** Work instructions **
Each line in the data holding "overlaid" should be listed.

Items from a data source
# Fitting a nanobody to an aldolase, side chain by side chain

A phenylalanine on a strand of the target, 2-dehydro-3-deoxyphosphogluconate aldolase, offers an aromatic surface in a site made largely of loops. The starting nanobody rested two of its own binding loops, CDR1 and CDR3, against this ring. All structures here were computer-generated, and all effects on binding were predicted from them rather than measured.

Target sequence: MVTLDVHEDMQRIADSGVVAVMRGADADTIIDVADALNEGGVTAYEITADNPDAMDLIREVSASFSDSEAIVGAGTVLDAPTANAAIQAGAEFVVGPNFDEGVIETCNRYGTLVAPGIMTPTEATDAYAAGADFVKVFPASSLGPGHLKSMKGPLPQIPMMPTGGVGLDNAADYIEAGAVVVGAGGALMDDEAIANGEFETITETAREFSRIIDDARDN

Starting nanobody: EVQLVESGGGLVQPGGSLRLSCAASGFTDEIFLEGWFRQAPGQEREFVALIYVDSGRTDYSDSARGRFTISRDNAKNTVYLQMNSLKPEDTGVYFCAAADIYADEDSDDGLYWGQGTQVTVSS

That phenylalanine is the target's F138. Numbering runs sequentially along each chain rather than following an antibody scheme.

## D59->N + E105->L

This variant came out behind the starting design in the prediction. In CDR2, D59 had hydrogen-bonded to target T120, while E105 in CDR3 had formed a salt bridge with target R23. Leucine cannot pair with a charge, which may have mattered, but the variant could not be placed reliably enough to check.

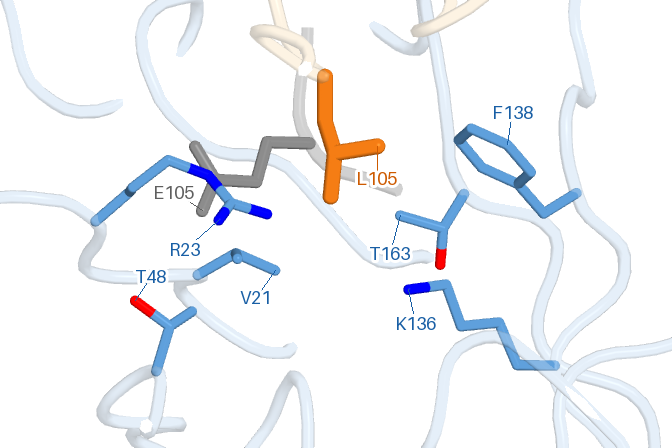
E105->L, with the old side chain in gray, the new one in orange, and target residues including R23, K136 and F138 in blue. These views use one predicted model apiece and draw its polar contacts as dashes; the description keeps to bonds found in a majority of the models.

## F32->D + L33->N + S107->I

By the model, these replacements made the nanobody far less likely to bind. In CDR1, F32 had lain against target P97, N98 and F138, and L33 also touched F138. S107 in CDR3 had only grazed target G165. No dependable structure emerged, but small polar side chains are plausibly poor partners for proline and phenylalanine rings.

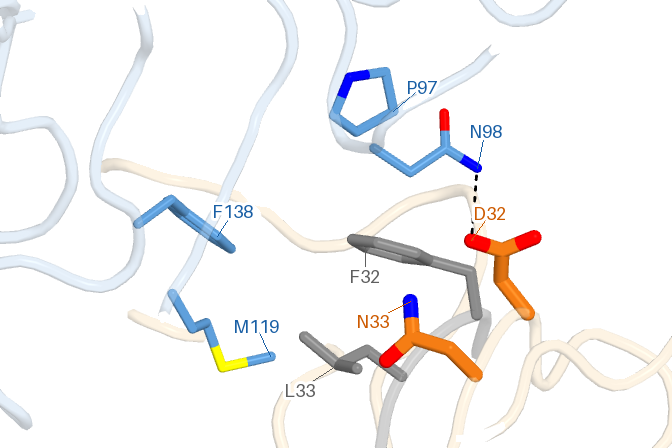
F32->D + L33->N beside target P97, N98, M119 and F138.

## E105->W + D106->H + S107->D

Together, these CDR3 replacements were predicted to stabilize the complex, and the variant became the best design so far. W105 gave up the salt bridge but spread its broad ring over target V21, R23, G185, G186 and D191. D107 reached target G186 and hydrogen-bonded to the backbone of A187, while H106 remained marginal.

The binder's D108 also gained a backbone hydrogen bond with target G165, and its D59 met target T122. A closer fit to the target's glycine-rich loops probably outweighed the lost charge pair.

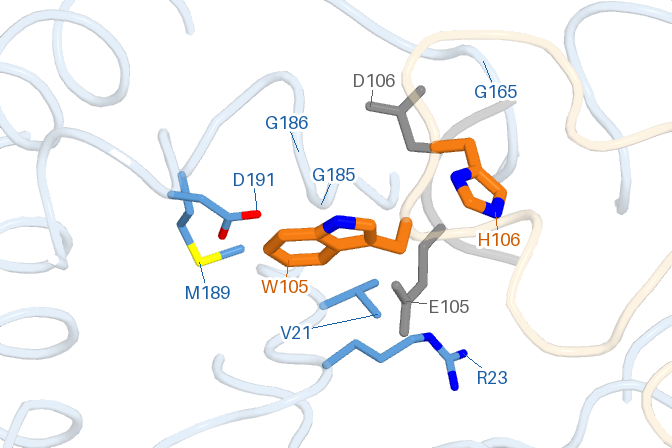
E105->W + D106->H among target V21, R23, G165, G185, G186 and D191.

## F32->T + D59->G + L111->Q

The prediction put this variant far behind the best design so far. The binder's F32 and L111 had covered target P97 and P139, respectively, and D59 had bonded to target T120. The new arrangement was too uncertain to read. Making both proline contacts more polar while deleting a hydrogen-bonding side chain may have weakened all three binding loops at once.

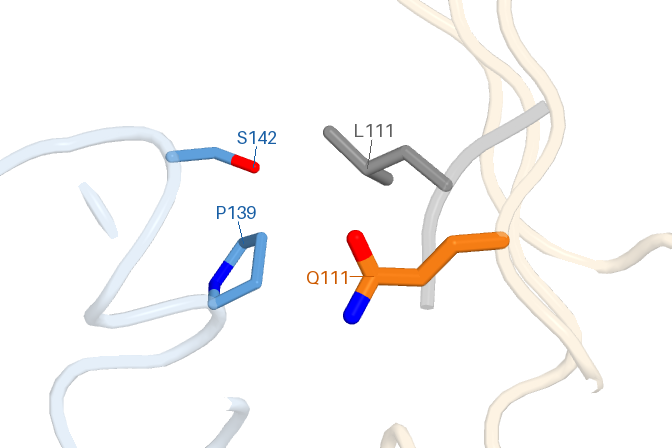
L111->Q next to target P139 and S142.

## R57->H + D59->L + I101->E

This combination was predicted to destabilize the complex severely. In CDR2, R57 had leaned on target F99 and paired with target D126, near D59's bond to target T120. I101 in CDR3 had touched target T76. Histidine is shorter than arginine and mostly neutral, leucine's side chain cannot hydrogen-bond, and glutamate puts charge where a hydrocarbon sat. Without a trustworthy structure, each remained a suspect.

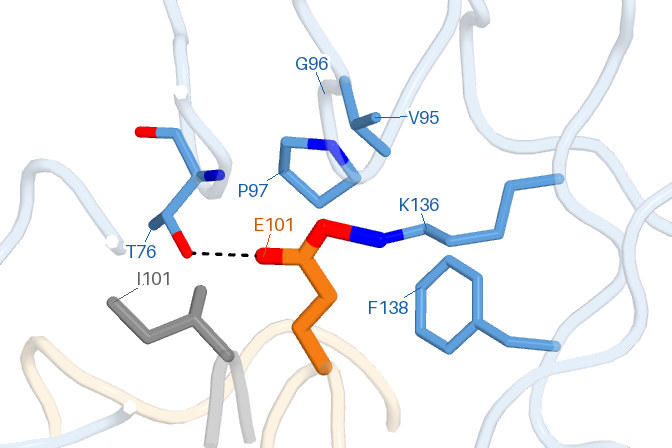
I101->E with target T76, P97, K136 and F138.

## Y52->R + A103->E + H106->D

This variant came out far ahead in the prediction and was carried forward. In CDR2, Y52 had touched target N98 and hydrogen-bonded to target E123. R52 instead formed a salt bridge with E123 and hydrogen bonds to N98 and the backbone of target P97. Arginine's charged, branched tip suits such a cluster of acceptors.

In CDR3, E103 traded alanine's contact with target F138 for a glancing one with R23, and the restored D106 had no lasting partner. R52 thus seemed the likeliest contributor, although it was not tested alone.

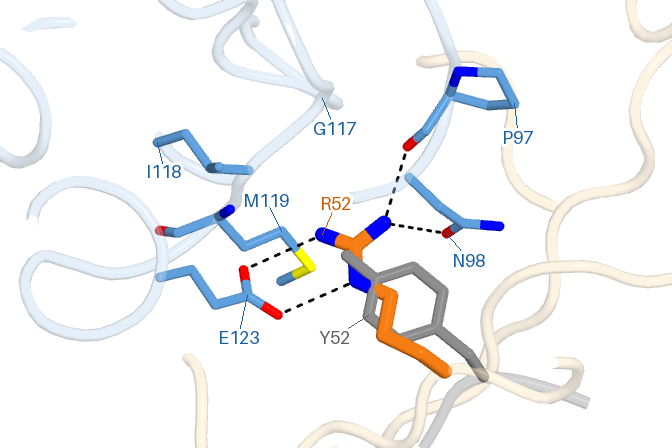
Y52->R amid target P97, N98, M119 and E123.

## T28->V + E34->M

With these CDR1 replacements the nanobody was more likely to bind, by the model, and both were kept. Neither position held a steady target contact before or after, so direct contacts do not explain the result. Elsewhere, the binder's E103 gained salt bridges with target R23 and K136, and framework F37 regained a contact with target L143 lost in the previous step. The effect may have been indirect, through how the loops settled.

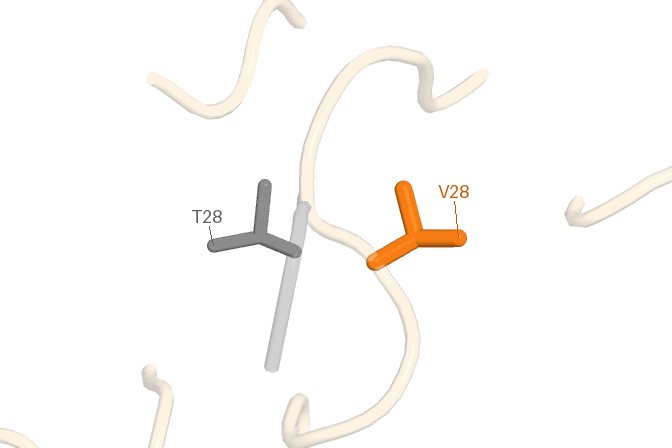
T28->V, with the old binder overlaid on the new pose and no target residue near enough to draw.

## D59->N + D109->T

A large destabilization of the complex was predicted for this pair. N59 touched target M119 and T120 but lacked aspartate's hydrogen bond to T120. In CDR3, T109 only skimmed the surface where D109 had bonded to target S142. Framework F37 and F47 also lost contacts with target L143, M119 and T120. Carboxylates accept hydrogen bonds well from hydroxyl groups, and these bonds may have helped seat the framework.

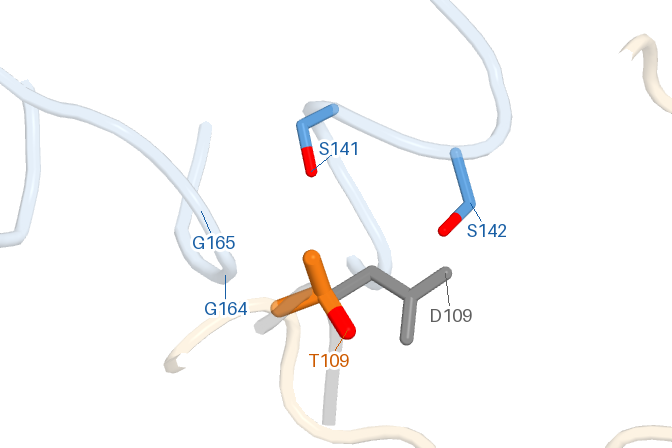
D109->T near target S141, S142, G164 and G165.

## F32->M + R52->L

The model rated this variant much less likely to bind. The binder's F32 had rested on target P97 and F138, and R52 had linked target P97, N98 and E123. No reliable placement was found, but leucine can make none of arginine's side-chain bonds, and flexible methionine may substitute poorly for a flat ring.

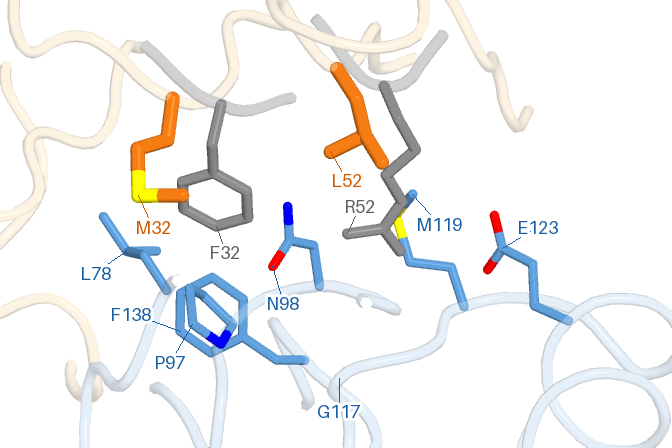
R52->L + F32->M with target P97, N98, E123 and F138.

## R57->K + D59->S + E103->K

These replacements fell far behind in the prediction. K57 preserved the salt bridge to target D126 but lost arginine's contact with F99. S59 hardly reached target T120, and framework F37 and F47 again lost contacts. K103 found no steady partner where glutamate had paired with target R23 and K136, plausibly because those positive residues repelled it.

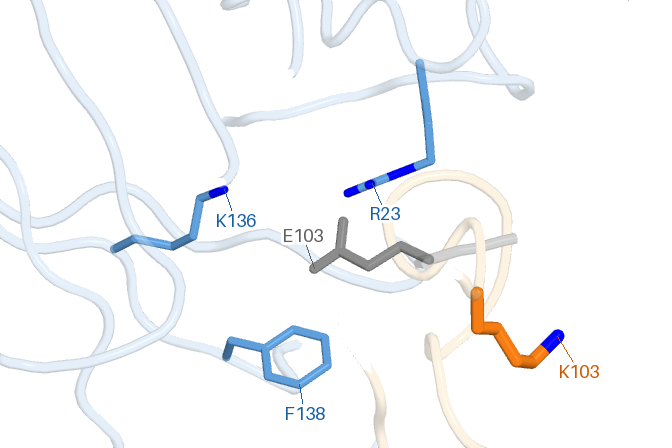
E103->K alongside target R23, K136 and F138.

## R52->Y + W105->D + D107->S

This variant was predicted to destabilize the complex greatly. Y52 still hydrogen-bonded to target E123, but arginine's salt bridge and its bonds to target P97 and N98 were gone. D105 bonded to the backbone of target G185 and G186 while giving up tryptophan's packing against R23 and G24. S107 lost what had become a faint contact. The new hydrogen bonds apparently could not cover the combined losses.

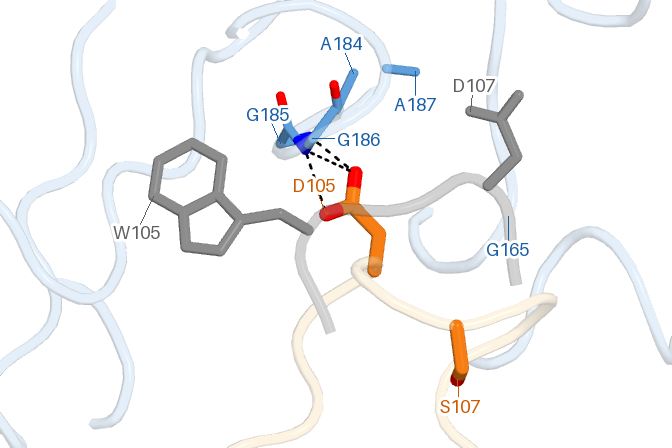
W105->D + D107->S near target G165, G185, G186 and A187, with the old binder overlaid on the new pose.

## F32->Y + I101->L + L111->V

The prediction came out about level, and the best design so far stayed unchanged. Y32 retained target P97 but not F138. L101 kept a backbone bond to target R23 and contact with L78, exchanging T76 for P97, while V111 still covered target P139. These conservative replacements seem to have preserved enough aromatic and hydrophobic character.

** Completed exercise **
T28->V, with the old binder overlaid on the new pose and no target residue near enough to draw.
W105->D + D107->S near target G165, G185, G186 and A187, with the old binder overlaid on the new pose.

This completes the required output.